American fashion designer

Michael Bastian (born October 13, 1965), is an American fashion designer known for his work at Brooks Brothers, GANT, and his eponymous brand. He was the CFDA Menswear Designer of the Year in 2011. As of December 2020, Bastian was the creative director of Brooks Brothers.

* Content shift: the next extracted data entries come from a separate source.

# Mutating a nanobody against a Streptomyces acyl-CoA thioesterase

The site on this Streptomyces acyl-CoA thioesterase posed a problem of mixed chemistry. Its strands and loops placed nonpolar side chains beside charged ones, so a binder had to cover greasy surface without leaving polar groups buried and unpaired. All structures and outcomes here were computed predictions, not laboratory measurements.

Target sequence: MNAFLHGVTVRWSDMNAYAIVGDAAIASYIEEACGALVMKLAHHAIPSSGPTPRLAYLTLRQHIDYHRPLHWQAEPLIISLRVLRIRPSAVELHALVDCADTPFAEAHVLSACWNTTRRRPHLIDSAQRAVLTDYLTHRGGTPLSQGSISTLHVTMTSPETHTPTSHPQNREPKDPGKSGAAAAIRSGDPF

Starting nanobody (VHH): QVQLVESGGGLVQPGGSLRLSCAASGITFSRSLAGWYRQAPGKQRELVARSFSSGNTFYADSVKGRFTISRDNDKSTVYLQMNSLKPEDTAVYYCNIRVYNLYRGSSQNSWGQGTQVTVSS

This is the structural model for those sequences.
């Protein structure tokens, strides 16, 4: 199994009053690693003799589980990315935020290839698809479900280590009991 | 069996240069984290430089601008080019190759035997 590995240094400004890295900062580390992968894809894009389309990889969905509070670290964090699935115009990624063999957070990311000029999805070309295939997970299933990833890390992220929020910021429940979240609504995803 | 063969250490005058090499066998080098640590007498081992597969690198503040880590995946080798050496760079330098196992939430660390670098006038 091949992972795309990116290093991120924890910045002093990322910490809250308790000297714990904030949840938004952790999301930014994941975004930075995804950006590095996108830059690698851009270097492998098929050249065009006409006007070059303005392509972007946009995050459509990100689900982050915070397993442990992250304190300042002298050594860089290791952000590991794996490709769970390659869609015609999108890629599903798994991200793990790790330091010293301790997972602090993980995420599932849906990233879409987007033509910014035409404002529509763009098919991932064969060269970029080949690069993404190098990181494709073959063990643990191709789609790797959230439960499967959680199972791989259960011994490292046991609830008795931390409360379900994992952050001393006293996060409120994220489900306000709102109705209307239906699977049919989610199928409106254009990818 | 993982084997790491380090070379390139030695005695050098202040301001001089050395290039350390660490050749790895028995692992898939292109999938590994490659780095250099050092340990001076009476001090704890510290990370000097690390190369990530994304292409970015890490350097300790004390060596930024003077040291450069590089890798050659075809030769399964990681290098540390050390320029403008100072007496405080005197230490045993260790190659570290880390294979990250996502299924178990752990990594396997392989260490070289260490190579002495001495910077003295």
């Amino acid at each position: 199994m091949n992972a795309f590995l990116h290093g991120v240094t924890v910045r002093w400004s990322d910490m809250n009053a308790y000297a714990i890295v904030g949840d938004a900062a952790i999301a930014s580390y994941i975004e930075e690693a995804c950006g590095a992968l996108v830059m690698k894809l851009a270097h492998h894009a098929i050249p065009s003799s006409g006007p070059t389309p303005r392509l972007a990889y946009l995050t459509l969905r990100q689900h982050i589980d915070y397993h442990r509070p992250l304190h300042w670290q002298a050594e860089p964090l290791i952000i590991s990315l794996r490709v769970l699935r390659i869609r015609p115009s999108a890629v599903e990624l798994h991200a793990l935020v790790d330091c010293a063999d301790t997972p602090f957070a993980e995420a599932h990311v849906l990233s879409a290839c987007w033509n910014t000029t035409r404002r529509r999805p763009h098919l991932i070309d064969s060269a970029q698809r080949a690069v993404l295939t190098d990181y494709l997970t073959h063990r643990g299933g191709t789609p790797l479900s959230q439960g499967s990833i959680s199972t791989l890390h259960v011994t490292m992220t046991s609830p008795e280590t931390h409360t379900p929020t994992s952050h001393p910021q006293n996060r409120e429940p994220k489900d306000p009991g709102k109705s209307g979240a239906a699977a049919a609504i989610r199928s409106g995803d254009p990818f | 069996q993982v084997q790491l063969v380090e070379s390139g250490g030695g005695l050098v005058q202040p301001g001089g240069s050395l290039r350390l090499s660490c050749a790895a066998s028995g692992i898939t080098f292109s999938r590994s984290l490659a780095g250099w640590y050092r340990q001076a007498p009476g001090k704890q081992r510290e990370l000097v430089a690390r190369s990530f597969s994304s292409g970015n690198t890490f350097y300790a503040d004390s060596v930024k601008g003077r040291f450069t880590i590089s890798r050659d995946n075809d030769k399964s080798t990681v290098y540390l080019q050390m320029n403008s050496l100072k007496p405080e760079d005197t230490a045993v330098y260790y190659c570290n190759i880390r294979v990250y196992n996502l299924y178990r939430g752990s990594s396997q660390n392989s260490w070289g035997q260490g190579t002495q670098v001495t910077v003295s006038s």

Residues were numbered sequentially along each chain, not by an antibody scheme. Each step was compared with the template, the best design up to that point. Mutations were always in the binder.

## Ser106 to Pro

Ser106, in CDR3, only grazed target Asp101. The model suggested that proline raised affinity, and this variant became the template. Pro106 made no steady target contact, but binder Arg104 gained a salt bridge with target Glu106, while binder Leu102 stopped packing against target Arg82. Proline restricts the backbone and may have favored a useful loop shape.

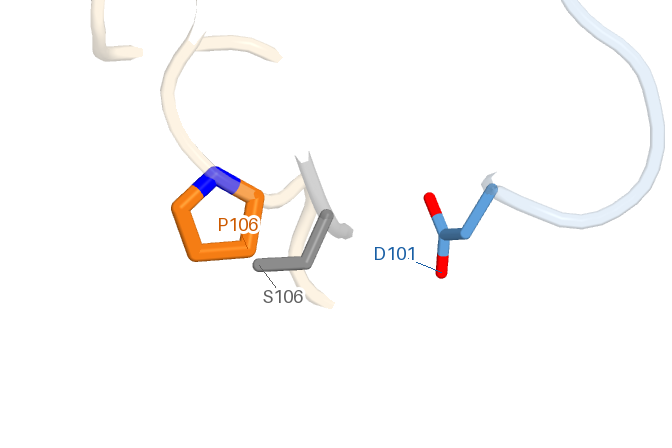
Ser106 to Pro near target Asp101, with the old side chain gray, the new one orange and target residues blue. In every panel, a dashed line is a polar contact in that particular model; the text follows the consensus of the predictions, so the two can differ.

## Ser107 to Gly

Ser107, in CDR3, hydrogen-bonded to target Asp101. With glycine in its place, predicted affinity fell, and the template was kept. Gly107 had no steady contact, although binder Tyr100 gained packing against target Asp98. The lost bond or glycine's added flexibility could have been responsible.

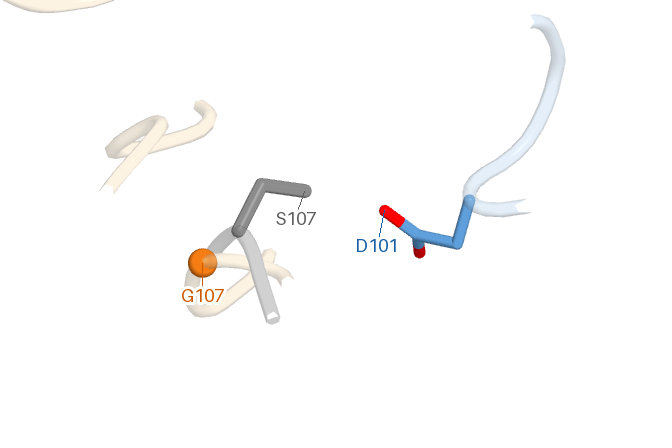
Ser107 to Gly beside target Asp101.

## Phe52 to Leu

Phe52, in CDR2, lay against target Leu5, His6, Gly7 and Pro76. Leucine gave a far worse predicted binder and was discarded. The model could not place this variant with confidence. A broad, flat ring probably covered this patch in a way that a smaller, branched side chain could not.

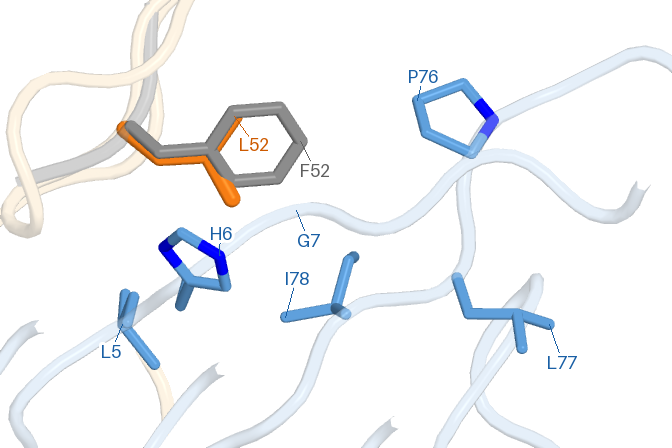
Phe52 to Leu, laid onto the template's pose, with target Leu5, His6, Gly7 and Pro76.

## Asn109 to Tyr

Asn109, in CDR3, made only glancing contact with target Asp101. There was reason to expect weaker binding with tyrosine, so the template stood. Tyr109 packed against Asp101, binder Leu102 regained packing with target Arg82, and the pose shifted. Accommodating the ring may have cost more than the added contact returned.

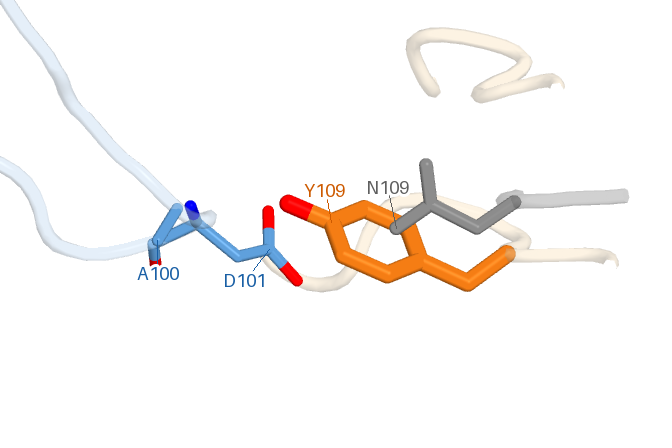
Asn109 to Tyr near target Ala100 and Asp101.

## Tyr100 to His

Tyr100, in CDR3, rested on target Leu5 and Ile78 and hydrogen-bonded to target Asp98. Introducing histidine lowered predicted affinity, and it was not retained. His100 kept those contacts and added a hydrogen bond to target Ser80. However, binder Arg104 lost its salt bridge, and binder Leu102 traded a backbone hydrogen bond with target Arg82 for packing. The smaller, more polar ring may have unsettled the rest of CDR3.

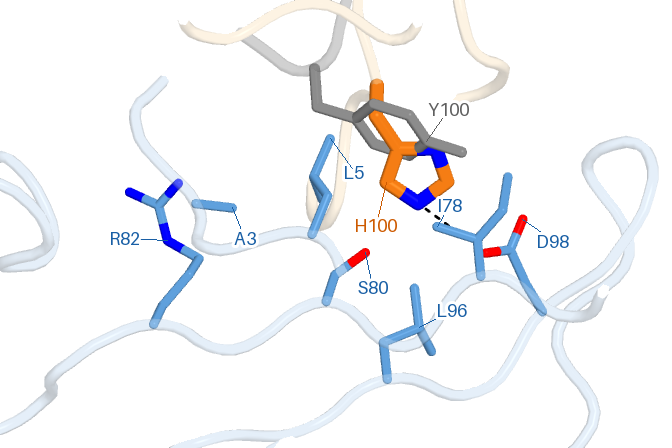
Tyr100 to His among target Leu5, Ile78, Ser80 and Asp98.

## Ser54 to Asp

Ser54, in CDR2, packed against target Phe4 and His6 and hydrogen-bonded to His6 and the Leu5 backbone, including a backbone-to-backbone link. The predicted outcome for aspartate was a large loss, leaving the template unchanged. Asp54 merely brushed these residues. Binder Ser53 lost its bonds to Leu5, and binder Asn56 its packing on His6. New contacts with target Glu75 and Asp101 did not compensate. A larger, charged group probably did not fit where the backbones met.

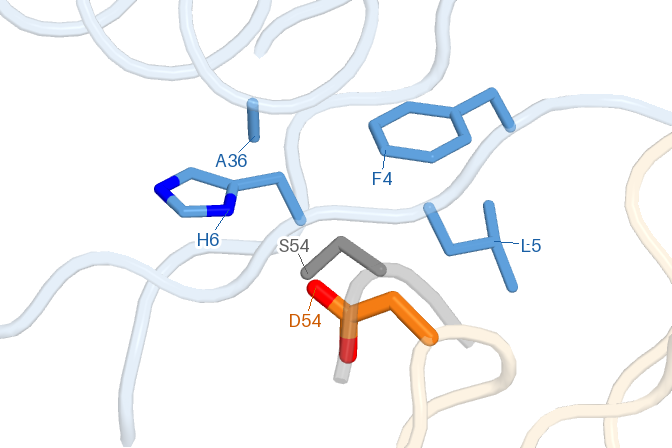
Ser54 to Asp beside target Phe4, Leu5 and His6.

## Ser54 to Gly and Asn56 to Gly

==Early life and education==
Bastian was born in 1965 in Lyons, New York. In 2010, he told The Daily Front Row that he grew up with a rifle, working at a Jamesway in the sporting-goods department selling ammo. He graduated from Babson College in Wellesley, Massachusetts.

==Career==
After college, Bastian moved to New York City, where his first job was as an assistant buyer at Abraham & Straus. This was followed by positions within Sotheby's, Tiffany & Co., Polo Ralph Lauren, and most recently, Bergdorf Goodman, where he was the men's fashion director for five years. It was this experience that led him to launch in 2006 his own menswear line. It was produced under a licensing agreement with Italian cashmere label Brunello Cucinelli. The agreement was terminated at the end of 2010.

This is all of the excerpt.